Administrator of the Randow District
- In office 5 July 1945 – August 1945

Deputy mayor of Szczecin
- In office 26 May 1945 – 5 July 1945

Administrator of Greater Szczecin
- In office 26 May 1945 – 5 July 1945

High mayor of the 4th district of Szczecin
- In office 2 May 1945 – 26 May 1945
- Preceded by: Werner Faber (as high mayor of Szczecin)
- Succeeded by: Erich Wiesner

Personal details
- Born: 15 October 1919 Goleniów, Free State of Prussia, Germany (now part of Poland)
- Died: 15 September 1984 (aged 65) Moscow, Russian SSR, Soviet Union (now part of Russia)

= Eric Spiegel =

German politician (1919–1984)

Eric Spiegel (/de/; 15 October 1919 – 15 September 1984) was a German government official. From 2 May to 26 May 1945, he briefly served as the high mayor of German district of the Soviet-occupied city of Szczecin.

== Biography ==
Erich Spiegel was born on 15 October 1919 in Goleniów, then located within the Province of Pomerania, Free State of Prussia, Germany, and now within the West Pomeranian Voivodeship, Poland. He grew up in nearby Szczecin.
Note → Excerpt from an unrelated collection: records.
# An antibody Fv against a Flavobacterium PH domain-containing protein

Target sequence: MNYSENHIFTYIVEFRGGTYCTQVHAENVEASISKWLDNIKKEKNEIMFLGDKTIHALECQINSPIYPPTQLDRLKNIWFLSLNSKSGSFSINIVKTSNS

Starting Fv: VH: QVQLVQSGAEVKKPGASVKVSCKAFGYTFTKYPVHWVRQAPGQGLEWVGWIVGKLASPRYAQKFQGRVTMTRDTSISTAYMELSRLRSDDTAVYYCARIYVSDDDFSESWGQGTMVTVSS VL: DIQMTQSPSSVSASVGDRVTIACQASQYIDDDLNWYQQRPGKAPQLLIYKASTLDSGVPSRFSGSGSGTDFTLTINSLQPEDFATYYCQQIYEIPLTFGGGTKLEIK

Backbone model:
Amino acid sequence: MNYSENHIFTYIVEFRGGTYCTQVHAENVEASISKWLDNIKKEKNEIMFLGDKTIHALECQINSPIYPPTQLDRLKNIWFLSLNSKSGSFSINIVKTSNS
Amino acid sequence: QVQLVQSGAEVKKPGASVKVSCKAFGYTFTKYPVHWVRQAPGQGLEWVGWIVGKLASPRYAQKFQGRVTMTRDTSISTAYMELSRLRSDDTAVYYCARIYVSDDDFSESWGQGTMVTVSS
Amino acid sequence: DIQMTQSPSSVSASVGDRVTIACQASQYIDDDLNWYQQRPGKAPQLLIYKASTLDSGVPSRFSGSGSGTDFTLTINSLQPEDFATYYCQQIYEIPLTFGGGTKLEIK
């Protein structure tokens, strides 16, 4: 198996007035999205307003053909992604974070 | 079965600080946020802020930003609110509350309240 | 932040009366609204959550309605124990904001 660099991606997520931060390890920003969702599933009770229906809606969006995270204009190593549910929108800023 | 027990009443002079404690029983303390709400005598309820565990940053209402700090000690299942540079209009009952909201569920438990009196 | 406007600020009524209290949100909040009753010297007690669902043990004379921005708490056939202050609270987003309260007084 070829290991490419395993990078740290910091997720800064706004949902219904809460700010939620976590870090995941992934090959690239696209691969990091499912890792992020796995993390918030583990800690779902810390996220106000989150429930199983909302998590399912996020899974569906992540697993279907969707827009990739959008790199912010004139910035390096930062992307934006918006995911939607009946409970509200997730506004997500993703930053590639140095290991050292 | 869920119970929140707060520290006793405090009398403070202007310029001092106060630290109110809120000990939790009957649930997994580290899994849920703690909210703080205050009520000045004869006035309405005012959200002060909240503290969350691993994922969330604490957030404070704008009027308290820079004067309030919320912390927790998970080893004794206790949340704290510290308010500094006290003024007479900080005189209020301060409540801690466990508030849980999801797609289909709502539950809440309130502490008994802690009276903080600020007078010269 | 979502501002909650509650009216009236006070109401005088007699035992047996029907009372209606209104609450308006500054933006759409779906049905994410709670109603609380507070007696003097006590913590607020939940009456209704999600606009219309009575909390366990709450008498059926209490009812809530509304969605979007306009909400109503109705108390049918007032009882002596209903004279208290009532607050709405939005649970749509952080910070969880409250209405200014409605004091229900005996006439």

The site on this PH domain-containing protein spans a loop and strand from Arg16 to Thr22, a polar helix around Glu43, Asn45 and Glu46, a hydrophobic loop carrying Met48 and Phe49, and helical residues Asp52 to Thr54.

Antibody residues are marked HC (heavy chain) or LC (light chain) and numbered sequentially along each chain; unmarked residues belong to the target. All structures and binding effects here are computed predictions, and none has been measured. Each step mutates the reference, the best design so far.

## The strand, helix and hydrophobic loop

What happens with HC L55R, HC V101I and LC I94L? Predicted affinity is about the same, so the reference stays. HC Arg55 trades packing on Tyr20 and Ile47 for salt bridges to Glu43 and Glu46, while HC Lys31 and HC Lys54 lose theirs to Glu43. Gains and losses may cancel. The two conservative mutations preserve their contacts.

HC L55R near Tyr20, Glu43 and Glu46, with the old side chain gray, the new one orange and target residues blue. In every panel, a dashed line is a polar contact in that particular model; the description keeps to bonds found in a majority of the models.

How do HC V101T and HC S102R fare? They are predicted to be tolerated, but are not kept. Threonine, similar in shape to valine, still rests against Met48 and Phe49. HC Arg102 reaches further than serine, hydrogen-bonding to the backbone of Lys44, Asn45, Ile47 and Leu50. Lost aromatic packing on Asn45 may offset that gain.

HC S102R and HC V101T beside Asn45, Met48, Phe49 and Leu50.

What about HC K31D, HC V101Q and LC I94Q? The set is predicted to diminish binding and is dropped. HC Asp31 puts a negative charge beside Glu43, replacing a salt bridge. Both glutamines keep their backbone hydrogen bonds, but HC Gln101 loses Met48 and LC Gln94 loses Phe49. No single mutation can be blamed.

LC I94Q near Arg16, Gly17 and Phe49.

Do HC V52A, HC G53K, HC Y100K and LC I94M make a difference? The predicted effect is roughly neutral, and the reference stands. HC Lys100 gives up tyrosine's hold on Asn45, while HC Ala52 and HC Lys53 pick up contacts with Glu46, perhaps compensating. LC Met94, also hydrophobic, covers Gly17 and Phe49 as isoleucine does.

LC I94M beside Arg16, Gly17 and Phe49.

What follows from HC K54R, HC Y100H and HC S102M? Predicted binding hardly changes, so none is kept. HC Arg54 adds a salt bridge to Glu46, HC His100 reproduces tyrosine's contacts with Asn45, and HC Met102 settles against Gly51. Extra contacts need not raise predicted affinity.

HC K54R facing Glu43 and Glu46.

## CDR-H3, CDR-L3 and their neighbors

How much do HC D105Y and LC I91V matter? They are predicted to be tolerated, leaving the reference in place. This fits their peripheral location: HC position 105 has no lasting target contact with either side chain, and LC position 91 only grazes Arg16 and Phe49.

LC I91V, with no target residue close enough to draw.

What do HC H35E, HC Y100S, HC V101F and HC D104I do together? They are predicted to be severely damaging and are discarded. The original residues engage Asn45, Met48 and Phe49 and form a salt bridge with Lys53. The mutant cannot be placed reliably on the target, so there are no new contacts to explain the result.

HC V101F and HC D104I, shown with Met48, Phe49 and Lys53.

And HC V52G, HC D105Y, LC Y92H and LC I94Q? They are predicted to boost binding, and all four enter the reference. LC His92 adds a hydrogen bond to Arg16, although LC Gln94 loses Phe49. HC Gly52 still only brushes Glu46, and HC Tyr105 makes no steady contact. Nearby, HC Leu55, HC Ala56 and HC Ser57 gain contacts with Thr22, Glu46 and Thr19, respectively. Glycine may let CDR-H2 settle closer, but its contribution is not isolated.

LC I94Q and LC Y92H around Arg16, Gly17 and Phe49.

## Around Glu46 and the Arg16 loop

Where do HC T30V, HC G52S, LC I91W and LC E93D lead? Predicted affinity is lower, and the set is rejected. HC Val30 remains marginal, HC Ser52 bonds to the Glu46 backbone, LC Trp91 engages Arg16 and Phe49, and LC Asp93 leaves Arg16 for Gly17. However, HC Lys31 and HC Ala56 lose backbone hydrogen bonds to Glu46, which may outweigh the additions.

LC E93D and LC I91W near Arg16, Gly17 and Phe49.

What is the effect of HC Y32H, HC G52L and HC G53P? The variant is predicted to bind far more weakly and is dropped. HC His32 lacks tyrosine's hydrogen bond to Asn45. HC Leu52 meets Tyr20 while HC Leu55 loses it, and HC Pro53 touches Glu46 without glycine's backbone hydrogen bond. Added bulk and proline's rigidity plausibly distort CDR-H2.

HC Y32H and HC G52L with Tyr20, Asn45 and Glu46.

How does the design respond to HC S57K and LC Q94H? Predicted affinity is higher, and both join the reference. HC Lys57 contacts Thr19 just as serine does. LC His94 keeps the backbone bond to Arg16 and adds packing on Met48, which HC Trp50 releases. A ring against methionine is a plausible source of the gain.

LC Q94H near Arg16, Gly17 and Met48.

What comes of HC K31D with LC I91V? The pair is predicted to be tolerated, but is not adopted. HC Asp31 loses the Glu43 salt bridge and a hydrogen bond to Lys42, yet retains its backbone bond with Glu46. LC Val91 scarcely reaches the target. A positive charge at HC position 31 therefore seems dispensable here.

After graduating school, he became a surveyor in 1936. In 1941, during the Second World War, he was drafted into Wehrmacht forces of Nazi Germany. In 1944 he became a prisoner of war of the Soviet Union. While reminding captive, he joined the National Committee for a Free Germany.

He was taken to Szczecin, after the Red Army has captured the city on 26 April 1945. There, on 2 May 1945, he was installed as the high mayor of the German district of the occupied city, known as Zabelsdorf, and designed as the 4th district. The remaining districts of the city were placed under control of Polish administration with mayor Piotr Zaremba. Both mayors were under the command of general of the Red Army, Aleksandr Fedotov, who administered the military occupation of the city. Spiegel was soon replaced with Erich Wiesner, who became the high mayor on 26 May 1945.

Spiegel became the deputy mayor of Szczecin. He also received the title of the District Administrator of Greater Stettin, administering the area surrounding the city, to the west of Oder river. His office was originally located in Szczecin; however, after the city was fully handed over to Polish administration, on 5 July 1945, it was moved to Hohenholz in the Soviet occupation zone in Germany. He then became administrator of the Randow District in Germany. Under his jurisdiction was also the Enclave of Police, an enclave in Poland, still under control of the Red Army. He remained in that office until August 1945, when he began overseeing the resettlement of German population from Poland to the State of Mecklenburg, Germany.

From November 1945 to 1978, Spiegel held various leading positions in the construction industry in the Soviet occupation zone, later East Germany.

He died on 15 September 1984, while travelling in Moscow, Russian SSR, Soviet Union (now part of Russia).